North Korean Construction Workers Taking Meth to Speed up Work
According to recent reports, methamphetamine is being distributed to North Korean construction workers in a bid to speed up progress on a skyscraper project in the capital city of Pyongyang. Project managers are dispensing what is commonly known as “crystal meth” or “ice” to builders taking it to quickly complete the seventy-story apartment complex.
“Project managers are now openly providing drugs to construction workers so that they will work faster,” an anonymous source indicated. “Project managers at a building site in North Korea’s capital Pyongyang are openly supplying their exhausted workforce with powerful methamphetamines called ‘ice’. [They] are undergoing terrible sufferings in their work.”
Hundreds of thousands of construction workers are believed to be working on the infamous skyscraper, which is part of a sixty-building development on Pyongyang’s Ryomyung Street. Graffiti was found on one of the building sites that read “Pyongyang speed is drug speed,” which sparked the investigation into whether illegal drugs were being used to speed along the process.
The effects methamphetamine can have on workers in the construction industry are disturbing. When inhaled, the drug increases alertness and lowers inhibitions, but can also induce confusion and aggression which would be especially dangerous in a profession like this in which the safety of workers is already constant at risk. The euphoria once meth is inhaled can last for up to twelve hours. What’s more, the drug is highly addictive, and the long-term risks of use include an increased chance of heart attack, brain damage, and even psychoses.
North Korea’s Ryugyong Hotel was expected to open in 2013 and is still not complete. In 2015, the country announced it was embarking on a “great golden age of construction.” Apparently, in order to do so, the government has decided it is okay to force workers into taking illegal drugs.

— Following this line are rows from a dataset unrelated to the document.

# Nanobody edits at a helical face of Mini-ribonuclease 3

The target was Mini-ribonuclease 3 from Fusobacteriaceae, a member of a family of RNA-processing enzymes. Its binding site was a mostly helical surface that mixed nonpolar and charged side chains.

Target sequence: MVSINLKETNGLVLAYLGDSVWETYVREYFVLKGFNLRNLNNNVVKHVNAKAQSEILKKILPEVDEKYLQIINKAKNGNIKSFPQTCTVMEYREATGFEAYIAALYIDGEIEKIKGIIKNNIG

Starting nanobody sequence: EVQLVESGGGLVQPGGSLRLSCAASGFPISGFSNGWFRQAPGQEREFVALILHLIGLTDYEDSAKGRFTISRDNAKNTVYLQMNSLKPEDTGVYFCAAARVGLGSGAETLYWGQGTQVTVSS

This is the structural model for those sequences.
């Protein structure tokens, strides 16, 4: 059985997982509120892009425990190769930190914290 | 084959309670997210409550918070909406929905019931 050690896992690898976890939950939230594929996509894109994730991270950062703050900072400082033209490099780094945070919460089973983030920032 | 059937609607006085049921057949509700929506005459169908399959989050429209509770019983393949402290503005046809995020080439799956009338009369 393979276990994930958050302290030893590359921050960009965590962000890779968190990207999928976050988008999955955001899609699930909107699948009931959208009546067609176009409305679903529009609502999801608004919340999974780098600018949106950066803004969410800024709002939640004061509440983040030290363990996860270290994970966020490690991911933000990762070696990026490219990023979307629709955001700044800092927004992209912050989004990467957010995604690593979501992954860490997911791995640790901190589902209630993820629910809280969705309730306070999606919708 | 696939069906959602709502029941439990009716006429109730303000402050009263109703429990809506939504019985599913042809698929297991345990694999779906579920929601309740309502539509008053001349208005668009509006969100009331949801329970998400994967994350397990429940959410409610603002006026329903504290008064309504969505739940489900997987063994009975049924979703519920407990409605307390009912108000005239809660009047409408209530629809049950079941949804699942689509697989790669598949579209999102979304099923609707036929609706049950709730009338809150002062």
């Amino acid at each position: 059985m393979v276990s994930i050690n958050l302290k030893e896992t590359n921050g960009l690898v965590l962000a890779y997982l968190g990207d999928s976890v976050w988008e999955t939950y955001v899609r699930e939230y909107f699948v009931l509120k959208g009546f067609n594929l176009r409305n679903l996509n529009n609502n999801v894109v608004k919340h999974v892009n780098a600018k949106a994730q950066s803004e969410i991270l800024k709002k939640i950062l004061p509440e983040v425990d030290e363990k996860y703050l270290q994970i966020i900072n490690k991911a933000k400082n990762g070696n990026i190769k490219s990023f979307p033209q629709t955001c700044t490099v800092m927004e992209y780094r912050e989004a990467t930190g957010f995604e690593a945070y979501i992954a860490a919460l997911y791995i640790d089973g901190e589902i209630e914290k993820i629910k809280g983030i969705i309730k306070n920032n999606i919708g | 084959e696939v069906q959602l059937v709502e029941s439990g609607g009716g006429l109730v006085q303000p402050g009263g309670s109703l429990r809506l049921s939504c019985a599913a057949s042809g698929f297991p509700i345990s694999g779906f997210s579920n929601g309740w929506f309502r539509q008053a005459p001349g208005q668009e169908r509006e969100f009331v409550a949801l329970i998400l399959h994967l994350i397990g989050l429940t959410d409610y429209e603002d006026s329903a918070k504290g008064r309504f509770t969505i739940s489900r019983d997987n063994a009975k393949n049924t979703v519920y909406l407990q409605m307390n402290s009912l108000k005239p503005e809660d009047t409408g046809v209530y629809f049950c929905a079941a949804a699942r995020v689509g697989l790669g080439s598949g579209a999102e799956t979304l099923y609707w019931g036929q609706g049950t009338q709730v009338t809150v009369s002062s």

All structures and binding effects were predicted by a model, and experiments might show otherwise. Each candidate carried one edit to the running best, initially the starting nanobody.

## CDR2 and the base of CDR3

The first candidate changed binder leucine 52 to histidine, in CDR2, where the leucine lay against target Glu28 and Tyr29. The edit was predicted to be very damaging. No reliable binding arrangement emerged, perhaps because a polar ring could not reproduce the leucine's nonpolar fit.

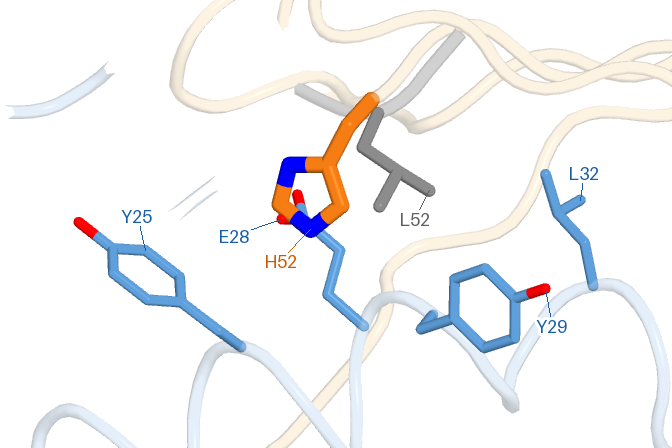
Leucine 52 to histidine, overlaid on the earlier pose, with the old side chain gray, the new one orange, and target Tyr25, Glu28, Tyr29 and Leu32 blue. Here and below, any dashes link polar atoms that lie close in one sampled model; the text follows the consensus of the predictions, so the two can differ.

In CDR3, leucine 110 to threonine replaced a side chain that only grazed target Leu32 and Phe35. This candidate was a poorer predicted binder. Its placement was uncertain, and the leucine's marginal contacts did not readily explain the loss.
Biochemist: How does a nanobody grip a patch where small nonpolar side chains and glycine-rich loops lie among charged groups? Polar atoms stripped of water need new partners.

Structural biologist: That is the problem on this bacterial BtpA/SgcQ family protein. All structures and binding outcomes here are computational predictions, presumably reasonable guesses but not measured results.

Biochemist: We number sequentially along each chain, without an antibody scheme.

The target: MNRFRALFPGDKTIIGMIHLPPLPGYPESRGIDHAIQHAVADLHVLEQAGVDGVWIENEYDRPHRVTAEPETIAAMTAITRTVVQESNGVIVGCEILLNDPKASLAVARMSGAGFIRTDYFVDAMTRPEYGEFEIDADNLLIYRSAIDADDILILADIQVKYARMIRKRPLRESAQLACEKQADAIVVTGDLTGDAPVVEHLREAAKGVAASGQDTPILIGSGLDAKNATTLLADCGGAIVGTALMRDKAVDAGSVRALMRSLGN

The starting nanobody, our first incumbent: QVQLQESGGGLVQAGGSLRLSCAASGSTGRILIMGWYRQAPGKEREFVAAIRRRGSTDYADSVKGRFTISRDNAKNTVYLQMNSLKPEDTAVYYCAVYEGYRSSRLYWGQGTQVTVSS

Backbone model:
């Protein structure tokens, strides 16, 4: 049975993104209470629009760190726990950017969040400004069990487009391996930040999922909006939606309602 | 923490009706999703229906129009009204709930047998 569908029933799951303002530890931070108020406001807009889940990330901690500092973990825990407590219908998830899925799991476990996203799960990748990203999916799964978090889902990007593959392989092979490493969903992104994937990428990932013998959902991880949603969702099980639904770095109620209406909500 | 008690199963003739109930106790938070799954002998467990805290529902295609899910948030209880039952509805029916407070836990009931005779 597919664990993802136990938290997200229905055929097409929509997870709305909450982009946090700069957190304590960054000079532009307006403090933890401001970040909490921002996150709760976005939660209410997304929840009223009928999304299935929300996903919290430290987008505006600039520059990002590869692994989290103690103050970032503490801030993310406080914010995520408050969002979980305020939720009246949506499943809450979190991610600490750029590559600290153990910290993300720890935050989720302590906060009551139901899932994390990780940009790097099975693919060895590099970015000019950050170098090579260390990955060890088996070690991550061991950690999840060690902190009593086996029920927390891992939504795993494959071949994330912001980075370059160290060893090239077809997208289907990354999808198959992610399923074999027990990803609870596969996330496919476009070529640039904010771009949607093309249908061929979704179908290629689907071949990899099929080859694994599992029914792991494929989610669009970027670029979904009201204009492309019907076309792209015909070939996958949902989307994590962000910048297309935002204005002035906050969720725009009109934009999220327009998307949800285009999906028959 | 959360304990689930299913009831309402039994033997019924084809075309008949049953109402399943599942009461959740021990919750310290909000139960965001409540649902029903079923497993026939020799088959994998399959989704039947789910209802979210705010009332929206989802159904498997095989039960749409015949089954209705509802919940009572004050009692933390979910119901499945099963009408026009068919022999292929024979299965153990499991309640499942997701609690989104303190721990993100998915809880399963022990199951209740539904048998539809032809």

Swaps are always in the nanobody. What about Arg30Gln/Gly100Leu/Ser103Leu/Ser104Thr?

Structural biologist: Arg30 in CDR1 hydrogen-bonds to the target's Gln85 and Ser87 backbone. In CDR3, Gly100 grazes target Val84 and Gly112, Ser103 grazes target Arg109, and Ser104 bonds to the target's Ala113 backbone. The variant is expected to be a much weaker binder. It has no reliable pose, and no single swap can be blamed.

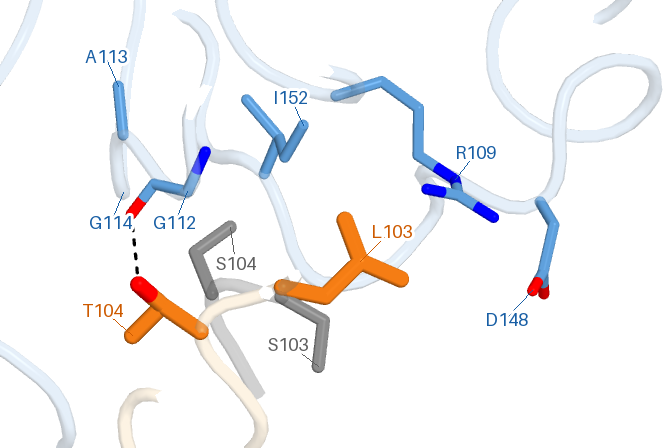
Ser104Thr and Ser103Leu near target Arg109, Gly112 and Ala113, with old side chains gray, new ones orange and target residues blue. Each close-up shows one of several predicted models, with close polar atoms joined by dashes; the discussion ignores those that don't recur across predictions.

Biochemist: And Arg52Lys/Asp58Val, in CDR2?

Forcing workers into taking meth is equitable to drug-induced slave labor, according to a human rights worker in Asia, which should prompt action from the United Nations. “It’s going to be hard to verify that this is happening, but if it is confirmed then we utterly condemned it,” said Phil Robertson, Human Right’s Watch’s Asia director. “The real issue here is slave labor, and our immediate reaction to this was that if they want faster workers why not actually pay them, instead of resorting to giving them drugs?” He added, “The North Korean government wants to finish these buildings to somehow prove that they are a developed country. But this kind of forced labor has been unilaterally condemned by the international community. It is a throwback to the Second World War when governments regularly resorted to forcing labor of their citizens.”
Defector Kim Hyeong-soo said, “The North Korean government initiated the illegal drugs, but now it’s expanded to the general market.” In 2013, there were many reports issued the country was suffering from a methamphetamine epidemic, and North Korea has been said to have a long history of manufacturing and exploiting the drug, both to fuel legions of workers and to sell on the international black market to garner profits.